# [What to produce]
The number of lines in the entries below holding the word "structures" is all that is needed here.

Records excerpted from a collection:
※ ※ ※
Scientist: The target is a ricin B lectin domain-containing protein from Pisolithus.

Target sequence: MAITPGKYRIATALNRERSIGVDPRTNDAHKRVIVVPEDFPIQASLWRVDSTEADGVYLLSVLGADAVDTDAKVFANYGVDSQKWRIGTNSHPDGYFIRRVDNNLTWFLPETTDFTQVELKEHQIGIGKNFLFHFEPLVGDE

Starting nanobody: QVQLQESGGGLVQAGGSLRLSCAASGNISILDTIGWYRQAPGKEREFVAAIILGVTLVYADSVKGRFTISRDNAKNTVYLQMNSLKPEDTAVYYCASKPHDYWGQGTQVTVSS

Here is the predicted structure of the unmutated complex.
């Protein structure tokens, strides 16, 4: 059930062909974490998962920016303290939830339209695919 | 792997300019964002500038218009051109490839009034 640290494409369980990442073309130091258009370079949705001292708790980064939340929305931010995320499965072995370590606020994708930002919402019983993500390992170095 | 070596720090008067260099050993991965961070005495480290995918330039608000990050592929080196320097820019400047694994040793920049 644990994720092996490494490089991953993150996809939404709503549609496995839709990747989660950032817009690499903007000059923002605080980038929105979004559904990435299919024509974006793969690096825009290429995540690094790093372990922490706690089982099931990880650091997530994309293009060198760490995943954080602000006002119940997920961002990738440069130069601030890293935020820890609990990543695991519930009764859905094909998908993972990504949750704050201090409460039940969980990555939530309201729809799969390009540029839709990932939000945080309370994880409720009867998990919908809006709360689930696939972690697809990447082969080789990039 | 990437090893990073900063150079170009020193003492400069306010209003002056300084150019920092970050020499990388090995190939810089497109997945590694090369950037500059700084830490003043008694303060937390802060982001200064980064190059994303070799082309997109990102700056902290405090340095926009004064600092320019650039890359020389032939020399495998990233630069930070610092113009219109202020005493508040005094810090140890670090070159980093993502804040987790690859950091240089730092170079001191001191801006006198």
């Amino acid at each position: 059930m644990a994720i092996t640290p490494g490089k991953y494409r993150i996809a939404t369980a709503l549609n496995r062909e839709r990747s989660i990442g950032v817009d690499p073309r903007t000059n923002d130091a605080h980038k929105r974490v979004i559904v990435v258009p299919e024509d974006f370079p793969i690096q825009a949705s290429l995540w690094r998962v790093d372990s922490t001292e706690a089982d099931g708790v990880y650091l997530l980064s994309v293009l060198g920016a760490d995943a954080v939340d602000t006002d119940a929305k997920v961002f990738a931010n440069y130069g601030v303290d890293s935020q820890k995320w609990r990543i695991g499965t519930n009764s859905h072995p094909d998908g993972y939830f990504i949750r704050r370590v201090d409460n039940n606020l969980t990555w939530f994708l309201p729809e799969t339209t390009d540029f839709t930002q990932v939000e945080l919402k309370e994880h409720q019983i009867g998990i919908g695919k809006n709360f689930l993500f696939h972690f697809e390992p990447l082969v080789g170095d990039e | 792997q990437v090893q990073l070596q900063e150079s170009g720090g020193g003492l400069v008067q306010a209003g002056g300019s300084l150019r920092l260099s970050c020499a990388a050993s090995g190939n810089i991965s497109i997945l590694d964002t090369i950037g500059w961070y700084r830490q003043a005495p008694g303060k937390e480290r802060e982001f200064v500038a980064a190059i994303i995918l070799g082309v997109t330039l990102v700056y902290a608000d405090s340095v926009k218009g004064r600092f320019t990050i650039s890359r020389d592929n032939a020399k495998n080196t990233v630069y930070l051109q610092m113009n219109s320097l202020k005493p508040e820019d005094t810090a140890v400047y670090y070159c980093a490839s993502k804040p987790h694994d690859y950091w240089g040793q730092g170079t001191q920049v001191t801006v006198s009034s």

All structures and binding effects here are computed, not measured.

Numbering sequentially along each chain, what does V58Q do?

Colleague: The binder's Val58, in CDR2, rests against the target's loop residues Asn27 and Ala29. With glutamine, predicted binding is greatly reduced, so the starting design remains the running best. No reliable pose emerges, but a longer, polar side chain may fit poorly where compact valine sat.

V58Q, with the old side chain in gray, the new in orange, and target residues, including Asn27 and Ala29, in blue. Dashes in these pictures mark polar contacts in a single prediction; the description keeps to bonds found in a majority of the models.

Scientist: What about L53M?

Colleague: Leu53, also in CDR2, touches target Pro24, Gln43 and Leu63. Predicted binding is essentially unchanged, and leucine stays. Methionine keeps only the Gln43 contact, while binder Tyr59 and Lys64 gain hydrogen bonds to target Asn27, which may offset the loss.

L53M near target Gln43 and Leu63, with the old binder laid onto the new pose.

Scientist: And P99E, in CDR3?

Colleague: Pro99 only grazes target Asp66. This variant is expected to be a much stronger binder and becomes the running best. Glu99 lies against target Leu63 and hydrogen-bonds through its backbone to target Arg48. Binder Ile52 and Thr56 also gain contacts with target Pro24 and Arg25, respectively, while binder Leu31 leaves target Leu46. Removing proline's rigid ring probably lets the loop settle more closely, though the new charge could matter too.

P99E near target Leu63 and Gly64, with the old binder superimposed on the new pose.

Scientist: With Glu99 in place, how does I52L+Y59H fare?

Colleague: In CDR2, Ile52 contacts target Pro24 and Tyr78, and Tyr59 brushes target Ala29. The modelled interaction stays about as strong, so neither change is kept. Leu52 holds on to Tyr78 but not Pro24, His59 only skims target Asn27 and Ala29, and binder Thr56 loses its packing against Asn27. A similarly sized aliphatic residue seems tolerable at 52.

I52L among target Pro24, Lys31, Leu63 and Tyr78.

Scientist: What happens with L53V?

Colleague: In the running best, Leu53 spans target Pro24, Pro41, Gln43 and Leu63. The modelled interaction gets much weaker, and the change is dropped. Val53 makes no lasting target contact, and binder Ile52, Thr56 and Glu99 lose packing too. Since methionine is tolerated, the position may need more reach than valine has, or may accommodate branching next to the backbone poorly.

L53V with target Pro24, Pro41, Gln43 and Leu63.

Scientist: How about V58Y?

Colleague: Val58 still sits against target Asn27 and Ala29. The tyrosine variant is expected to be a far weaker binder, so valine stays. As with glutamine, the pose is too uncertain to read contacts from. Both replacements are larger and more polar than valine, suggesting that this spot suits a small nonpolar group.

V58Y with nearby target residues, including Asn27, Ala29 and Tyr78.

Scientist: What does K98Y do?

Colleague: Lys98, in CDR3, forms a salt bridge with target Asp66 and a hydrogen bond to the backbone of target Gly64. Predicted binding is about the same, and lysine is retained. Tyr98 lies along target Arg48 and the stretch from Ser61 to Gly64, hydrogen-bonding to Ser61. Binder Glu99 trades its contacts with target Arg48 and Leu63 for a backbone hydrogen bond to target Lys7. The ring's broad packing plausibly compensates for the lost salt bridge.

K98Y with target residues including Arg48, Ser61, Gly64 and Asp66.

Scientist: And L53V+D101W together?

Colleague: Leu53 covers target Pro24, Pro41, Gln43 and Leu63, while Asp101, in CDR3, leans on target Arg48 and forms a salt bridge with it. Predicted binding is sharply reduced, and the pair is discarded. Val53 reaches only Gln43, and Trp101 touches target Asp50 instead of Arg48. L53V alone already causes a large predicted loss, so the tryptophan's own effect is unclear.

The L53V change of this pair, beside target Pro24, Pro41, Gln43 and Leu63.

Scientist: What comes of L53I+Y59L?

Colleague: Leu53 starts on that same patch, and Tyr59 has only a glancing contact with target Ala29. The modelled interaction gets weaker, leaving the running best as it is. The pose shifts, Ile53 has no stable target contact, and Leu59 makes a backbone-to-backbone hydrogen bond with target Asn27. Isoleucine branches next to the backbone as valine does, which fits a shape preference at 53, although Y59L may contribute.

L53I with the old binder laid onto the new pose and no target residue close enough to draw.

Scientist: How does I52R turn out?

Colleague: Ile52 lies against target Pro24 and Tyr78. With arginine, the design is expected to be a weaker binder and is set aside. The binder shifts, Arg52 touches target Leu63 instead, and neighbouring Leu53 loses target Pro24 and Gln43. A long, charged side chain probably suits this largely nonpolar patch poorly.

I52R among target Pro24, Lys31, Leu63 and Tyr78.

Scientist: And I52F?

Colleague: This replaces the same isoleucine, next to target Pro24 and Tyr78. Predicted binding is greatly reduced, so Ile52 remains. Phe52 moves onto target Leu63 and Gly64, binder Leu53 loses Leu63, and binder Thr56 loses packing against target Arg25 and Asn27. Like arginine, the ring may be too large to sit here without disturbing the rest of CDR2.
※ ※ ※
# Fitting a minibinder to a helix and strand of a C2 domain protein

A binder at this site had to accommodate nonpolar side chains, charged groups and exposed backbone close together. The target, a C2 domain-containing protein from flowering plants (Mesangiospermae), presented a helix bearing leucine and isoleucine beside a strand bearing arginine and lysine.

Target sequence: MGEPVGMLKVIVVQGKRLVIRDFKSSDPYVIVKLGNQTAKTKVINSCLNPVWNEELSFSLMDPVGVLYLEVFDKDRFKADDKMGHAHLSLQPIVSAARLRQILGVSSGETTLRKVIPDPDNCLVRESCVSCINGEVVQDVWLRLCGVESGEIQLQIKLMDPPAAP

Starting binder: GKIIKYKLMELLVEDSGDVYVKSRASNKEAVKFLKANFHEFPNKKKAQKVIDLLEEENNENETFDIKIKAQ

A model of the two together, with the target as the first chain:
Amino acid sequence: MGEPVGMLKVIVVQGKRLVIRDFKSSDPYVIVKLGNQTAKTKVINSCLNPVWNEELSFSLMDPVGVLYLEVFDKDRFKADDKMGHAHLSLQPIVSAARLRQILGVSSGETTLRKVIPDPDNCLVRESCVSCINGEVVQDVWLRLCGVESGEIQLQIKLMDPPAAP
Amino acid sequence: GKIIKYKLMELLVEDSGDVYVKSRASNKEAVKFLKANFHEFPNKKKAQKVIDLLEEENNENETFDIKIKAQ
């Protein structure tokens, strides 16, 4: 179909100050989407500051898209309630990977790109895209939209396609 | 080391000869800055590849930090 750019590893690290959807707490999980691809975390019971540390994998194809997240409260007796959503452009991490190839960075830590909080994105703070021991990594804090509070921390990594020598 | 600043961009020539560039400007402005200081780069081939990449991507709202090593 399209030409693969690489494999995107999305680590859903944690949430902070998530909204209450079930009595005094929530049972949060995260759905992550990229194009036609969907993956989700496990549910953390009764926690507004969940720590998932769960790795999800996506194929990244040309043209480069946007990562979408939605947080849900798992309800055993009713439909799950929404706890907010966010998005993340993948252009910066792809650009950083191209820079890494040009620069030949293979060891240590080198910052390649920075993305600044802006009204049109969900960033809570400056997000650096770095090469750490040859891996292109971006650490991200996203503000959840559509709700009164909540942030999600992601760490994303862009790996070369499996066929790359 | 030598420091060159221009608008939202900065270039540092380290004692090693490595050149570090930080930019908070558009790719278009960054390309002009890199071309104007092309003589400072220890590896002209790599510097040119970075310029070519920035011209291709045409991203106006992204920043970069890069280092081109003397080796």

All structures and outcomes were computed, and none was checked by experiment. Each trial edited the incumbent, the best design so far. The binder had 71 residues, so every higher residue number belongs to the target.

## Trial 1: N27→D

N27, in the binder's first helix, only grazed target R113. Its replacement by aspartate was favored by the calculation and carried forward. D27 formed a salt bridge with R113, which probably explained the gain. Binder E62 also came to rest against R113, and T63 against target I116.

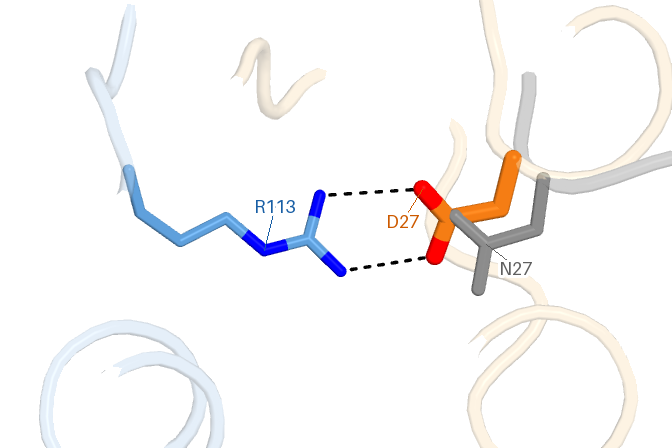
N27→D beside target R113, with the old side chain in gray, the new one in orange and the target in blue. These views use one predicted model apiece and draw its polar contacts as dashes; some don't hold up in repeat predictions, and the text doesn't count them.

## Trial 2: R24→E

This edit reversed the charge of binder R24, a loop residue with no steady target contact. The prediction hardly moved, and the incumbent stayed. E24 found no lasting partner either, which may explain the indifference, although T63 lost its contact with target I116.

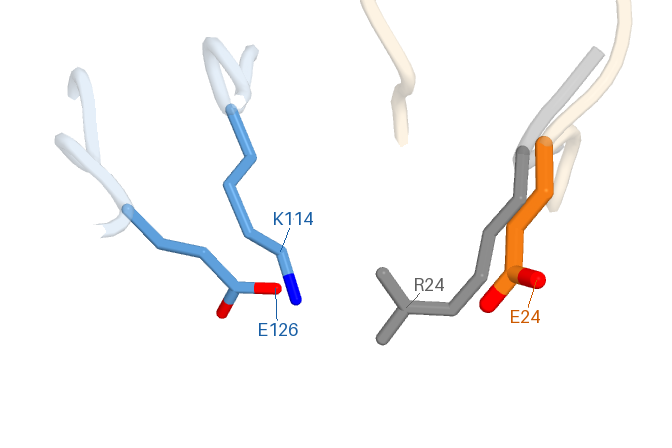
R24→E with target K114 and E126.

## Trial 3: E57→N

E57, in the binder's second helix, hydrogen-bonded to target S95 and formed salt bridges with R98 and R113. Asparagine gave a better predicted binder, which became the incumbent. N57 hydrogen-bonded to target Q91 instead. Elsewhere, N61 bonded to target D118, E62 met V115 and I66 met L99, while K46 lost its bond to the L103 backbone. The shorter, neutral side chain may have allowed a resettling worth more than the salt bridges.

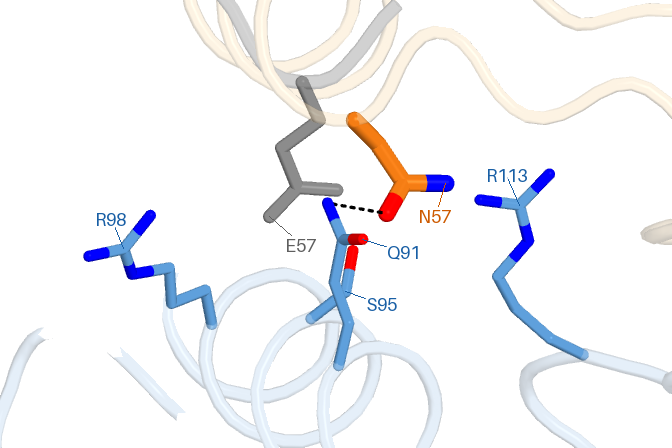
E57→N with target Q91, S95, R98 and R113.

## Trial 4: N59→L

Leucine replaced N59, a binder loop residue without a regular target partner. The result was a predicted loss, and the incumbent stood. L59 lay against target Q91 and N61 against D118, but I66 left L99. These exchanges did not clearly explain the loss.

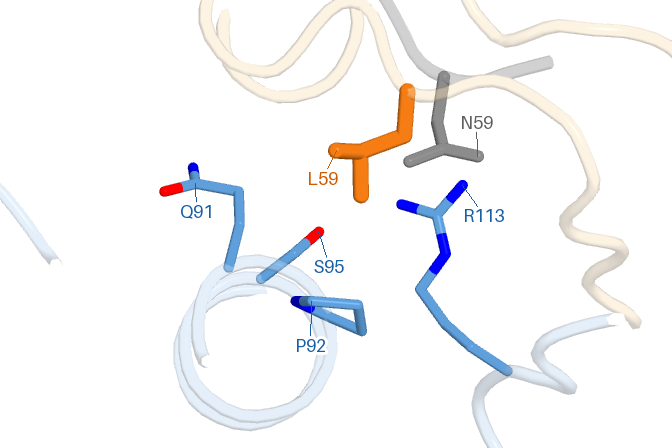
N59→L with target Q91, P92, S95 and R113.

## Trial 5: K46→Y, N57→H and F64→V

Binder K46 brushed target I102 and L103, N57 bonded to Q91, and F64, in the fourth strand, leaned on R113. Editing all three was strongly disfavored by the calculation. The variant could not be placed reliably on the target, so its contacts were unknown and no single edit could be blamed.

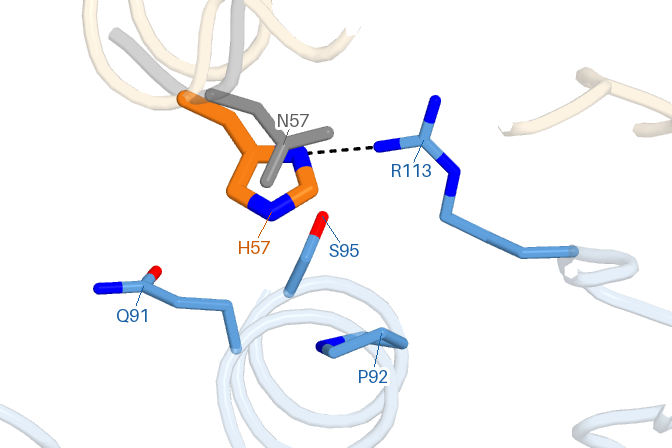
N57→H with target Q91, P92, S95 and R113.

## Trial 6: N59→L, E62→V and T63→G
※ ※ ※
# [Task solution]
2